The CNC Router

We have found that computer numerical control (CNC), specifically of wood routers, offers a precision that is immediately apparent. It can also be used to significantly reduce the effort of rough-cutting before hand-finishing. The accuracy we need, for example when inlaying fingerboards, necessitated the in-house design and construction of a CNC router (the BEAST) with paralleled motors driving both sides of the gantry that holds the router. This CNC machine is routinely used for general woodwork projects, not just luthiery-related projects

In our luthiery endeavors we have used these machines, in particular the in-house BEAST, to make components for guitars (archtop, flat top and cigar box) and banjos: inlayed fingerboards (that include pocketed fret slots), tail-pieces, bridges, finger rests, and headstock overlays. Inlays have been of abalone and colored epoxy. We have also completed the three-dimensional drawings of arched top and back guitar plates, including top bracing, and proved their validity by CNC routing a 0.4545-scale guitar body. A full-size archtop guitar, were it to be tap-tuned, would need final plate and brace thicknessing by hand to achieve the required resonance frequencies.

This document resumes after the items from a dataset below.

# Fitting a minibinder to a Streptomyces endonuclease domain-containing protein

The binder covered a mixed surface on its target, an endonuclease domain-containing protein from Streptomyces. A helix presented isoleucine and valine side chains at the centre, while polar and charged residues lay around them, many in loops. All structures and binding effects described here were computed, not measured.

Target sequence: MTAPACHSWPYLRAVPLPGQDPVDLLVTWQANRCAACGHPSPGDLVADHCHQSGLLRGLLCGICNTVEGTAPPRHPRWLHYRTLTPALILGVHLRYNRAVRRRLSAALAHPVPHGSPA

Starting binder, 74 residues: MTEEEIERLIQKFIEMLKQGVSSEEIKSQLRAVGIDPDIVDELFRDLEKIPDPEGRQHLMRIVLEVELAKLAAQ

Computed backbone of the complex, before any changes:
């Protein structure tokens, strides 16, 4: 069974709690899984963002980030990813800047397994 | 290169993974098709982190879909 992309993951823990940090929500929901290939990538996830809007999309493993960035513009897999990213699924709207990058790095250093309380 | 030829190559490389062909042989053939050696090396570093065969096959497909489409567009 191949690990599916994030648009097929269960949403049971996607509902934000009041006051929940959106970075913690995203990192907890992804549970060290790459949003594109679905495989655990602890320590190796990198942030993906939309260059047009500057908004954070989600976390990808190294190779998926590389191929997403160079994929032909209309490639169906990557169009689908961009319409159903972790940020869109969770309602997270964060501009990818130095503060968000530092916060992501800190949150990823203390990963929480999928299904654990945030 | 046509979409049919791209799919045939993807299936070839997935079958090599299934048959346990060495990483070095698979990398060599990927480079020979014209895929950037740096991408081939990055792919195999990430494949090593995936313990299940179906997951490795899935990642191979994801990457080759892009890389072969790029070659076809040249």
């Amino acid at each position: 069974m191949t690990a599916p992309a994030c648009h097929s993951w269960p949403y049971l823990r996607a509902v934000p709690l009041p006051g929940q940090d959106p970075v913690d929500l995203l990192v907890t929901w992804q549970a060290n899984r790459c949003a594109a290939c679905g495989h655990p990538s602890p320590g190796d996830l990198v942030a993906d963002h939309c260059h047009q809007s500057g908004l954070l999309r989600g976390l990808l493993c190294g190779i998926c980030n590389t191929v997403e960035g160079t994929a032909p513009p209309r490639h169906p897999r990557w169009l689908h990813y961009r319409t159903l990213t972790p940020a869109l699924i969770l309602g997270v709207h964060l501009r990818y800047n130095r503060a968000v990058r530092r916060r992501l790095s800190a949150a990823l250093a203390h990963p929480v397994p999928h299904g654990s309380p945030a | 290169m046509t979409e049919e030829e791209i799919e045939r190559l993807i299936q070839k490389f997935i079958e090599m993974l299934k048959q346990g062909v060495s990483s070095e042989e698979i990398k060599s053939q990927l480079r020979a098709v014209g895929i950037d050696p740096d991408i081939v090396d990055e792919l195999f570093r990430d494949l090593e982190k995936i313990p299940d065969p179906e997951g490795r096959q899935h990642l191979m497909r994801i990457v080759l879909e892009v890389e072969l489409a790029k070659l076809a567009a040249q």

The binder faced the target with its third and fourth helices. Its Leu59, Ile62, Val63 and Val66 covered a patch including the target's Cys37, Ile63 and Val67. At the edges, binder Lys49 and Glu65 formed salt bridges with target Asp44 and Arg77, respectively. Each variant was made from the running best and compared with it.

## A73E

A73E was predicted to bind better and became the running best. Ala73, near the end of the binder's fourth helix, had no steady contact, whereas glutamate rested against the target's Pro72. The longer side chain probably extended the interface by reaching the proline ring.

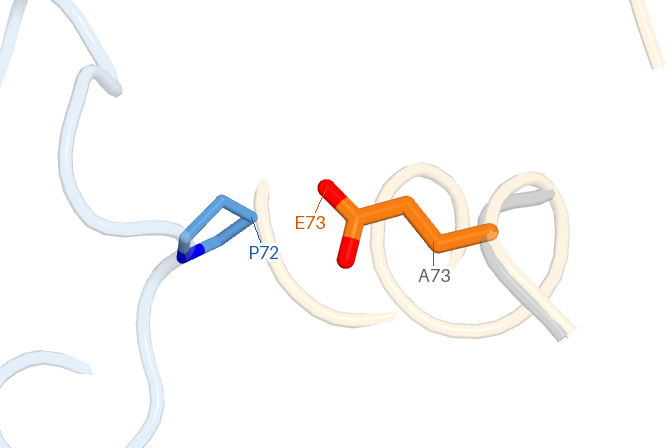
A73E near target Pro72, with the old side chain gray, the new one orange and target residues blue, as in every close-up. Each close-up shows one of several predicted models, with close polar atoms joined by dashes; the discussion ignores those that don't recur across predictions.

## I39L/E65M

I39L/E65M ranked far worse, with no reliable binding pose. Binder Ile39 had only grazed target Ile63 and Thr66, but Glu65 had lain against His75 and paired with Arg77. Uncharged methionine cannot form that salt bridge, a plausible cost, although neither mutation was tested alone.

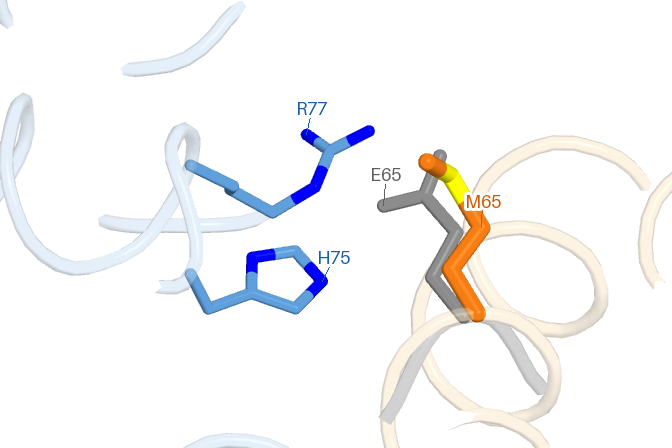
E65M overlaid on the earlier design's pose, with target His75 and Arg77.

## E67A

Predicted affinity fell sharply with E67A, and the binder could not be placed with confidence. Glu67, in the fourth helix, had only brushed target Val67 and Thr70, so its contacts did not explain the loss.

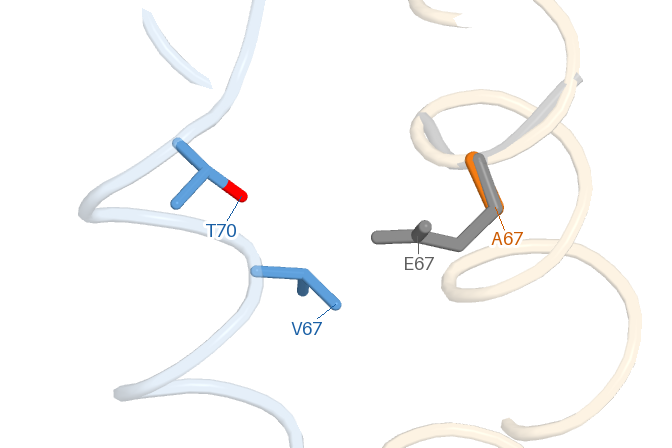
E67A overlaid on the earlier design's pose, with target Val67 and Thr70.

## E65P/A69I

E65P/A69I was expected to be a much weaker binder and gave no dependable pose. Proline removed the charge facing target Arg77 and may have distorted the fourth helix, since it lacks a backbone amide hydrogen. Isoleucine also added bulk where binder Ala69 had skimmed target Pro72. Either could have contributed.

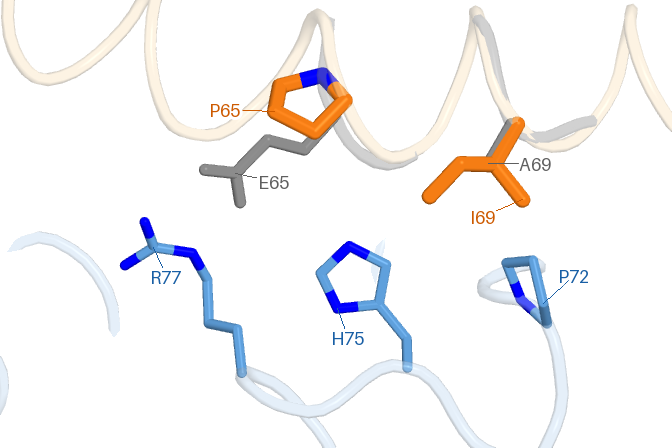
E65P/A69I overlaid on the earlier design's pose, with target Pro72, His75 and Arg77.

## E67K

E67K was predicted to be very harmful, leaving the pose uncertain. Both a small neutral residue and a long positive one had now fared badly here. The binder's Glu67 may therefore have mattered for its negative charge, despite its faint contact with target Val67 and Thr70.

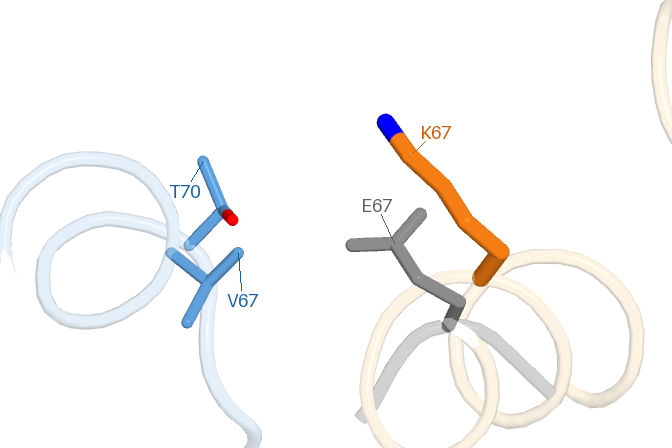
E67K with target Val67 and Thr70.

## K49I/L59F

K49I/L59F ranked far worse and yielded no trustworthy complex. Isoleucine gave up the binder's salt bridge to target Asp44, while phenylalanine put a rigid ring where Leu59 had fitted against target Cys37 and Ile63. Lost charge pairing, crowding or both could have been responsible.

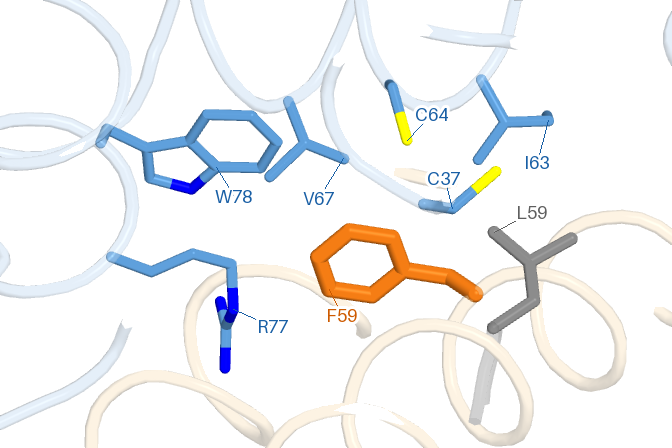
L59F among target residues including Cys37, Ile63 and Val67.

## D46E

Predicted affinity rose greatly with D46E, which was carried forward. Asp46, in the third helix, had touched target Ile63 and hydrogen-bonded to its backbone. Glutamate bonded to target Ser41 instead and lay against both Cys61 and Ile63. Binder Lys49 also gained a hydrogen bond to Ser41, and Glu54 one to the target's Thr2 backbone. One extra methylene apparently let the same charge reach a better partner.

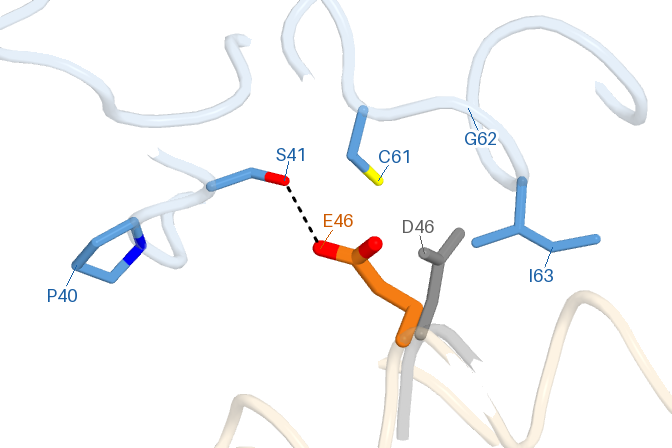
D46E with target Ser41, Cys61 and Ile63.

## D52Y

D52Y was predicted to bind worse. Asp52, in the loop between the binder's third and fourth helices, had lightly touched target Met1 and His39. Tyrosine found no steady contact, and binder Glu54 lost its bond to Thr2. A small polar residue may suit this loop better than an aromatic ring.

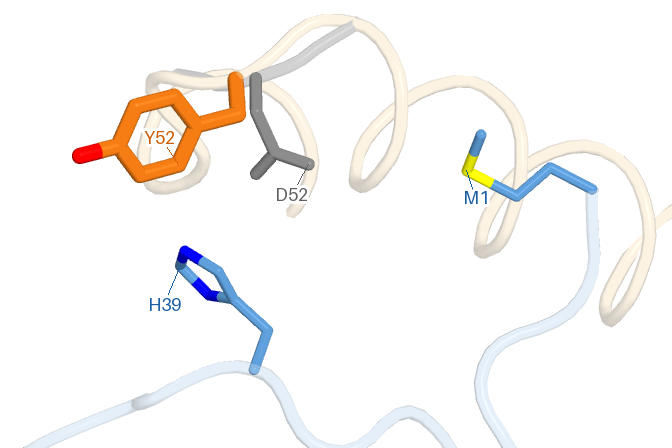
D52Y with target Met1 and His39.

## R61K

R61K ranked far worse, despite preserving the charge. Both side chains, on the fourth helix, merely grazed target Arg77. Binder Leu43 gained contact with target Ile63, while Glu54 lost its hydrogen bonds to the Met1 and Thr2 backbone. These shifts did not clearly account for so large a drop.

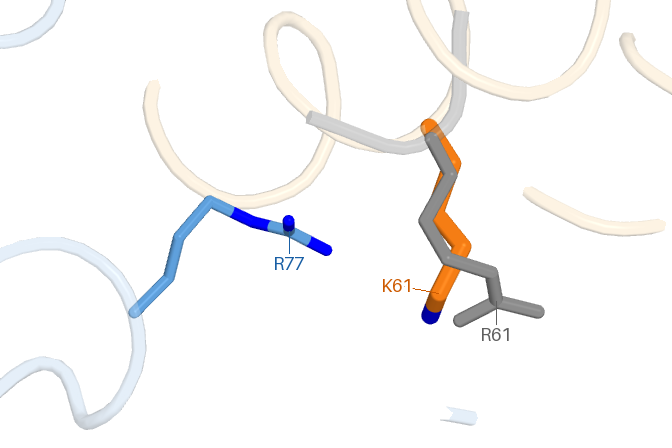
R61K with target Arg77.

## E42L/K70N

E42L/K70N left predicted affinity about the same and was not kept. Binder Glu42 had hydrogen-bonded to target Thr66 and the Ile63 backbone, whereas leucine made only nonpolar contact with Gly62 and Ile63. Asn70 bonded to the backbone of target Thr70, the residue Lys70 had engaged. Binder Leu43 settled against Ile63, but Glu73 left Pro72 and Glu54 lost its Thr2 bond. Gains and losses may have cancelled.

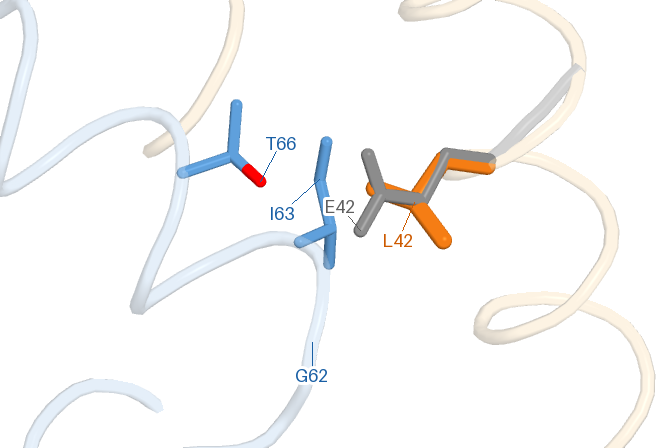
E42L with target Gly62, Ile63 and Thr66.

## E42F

There are lessons to be learned, of course, which we will try and pass on. Many concern three-dimensional machining. Of course start with inexpensive wood, and making a scaled-down version is a good idea too. We were doing exactly that for our first attempt at a guitar top plate. Full size these are around 5 mm thick, and we made one at about 0.4 scale, so it was intended to be about 2 mm thick. The picture tells what happened.

It is important to correctly specify the wood thickness! If you don’t, and you are making something thin, bad things can happen.